=== WORK INSTRUCTION ===
An exact copy is needed of the lines in the entries below from the line with "2. With Met51→Tyr, the" up to and including the line with "Met51→Tyr beside target Trp146.", and of nothing else. Leave the pictures out.

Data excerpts
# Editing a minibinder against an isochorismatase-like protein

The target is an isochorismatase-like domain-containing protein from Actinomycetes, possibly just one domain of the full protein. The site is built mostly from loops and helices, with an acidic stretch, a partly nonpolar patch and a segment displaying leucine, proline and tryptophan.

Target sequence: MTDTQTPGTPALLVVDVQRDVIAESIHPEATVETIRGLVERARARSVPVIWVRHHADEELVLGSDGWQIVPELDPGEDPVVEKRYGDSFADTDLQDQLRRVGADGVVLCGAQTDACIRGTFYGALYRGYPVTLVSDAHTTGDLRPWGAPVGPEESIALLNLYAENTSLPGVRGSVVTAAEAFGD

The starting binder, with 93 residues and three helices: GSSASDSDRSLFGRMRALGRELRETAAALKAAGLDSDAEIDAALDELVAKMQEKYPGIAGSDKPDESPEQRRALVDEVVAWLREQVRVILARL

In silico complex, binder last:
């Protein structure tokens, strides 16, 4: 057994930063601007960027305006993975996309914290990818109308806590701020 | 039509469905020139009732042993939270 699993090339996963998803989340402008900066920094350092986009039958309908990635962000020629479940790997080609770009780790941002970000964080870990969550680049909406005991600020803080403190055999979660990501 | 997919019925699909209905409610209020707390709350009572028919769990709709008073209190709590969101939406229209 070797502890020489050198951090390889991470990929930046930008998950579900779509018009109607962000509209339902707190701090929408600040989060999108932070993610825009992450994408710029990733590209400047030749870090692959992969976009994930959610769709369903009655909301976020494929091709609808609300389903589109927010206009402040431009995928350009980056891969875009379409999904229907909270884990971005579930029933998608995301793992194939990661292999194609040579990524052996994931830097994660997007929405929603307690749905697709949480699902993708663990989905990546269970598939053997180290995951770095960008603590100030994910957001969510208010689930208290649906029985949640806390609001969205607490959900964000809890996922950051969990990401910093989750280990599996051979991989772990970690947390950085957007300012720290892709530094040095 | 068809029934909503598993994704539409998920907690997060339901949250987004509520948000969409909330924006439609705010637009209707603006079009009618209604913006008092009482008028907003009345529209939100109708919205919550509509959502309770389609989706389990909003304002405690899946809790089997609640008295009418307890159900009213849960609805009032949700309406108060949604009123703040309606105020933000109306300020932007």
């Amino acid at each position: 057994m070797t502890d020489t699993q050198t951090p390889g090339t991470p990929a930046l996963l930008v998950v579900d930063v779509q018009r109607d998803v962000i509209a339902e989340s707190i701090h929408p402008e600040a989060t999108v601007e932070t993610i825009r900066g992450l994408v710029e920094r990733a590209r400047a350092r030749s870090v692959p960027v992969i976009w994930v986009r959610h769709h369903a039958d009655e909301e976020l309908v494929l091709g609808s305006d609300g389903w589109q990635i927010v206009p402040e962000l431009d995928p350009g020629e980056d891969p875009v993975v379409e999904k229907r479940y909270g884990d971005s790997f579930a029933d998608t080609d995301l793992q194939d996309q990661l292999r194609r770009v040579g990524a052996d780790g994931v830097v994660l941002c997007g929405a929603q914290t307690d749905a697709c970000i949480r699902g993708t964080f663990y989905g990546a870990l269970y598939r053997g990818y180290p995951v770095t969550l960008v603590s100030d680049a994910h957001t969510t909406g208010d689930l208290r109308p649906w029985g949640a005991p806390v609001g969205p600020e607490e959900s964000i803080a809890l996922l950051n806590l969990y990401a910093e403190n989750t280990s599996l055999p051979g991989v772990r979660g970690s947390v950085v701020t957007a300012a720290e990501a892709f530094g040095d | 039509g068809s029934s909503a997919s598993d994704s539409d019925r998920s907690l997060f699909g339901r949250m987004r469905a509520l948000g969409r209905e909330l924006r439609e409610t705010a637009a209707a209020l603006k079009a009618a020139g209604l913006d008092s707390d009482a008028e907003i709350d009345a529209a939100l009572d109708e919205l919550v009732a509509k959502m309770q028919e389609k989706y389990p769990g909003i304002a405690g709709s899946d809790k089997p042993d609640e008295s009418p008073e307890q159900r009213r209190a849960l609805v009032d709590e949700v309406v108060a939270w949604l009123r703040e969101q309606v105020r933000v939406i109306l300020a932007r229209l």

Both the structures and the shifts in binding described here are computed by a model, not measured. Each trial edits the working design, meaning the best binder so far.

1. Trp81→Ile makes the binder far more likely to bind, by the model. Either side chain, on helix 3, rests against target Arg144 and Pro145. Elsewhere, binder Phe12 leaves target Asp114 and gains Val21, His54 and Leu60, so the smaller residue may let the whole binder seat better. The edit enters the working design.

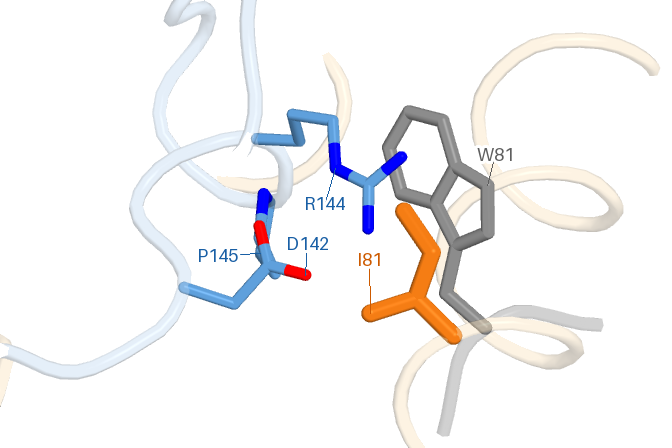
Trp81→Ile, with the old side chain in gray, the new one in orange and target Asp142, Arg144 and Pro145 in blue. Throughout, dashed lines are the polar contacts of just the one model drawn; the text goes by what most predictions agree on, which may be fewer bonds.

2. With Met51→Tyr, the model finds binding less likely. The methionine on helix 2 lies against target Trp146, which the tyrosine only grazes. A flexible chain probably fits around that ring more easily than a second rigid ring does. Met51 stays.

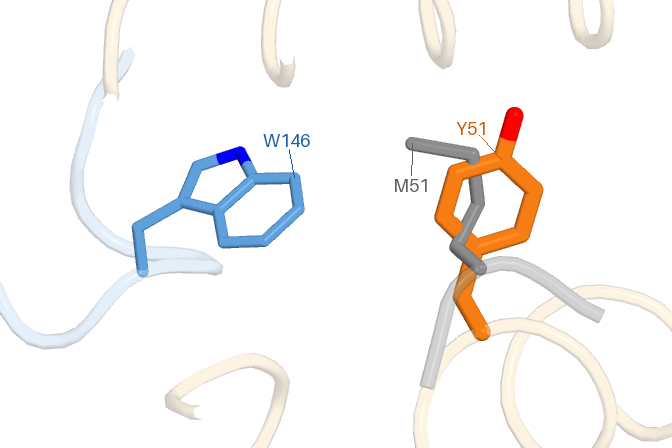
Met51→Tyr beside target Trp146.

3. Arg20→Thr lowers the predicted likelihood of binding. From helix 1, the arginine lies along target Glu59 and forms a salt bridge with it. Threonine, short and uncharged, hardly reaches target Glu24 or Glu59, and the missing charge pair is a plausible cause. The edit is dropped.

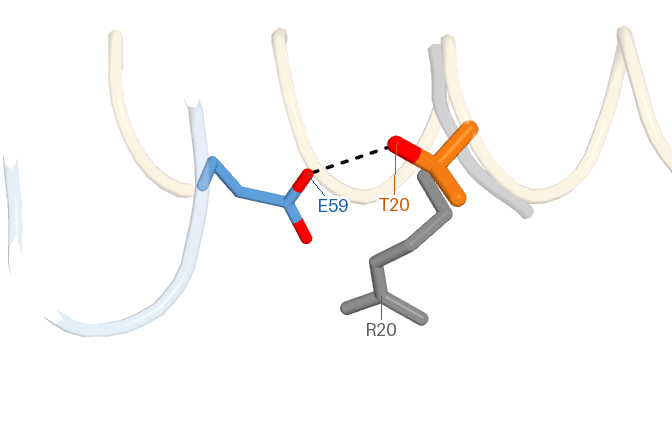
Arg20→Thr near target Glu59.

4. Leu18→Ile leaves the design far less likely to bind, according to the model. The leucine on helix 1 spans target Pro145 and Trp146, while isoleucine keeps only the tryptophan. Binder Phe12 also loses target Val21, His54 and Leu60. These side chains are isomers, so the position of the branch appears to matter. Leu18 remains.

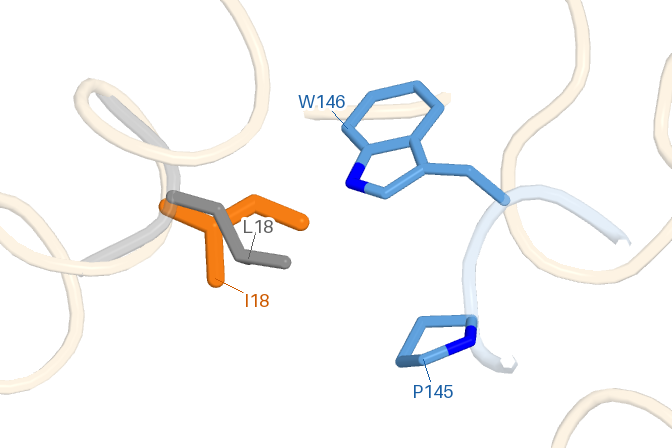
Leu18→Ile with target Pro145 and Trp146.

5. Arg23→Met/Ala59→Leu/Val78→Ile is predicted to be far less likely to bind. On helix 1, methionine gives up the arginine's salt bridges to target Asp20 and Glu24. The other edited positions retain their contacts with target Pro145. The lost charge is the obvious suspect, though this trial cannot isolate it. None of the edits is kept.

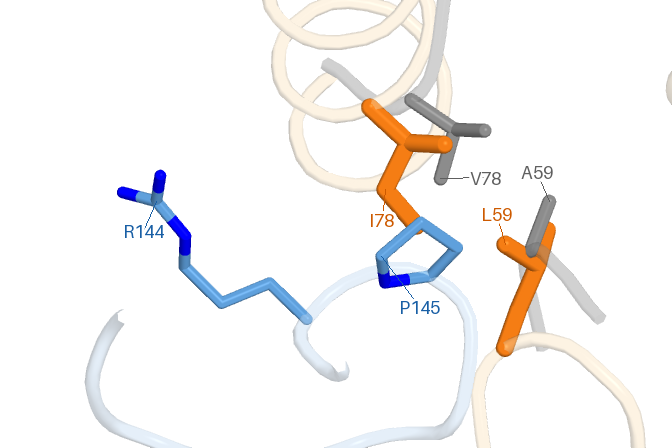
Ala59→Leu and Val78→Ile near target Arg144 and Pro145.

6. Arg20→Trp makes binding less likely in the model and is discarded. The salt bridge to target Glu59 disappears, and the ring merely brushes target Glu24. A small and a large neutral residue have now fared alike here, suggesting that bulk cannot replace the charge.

=== EXERCISE RESPONSE ===
2. With Met51→Tyr, the model finds binding less likely. The methionine on helix 2 lies against target Trp146, which the tyrosine only grazes. A flexible chain probably fits around that ring more easily than a second rigid ring does. Met51 stays.

Met51→Tyr beside target Trp146.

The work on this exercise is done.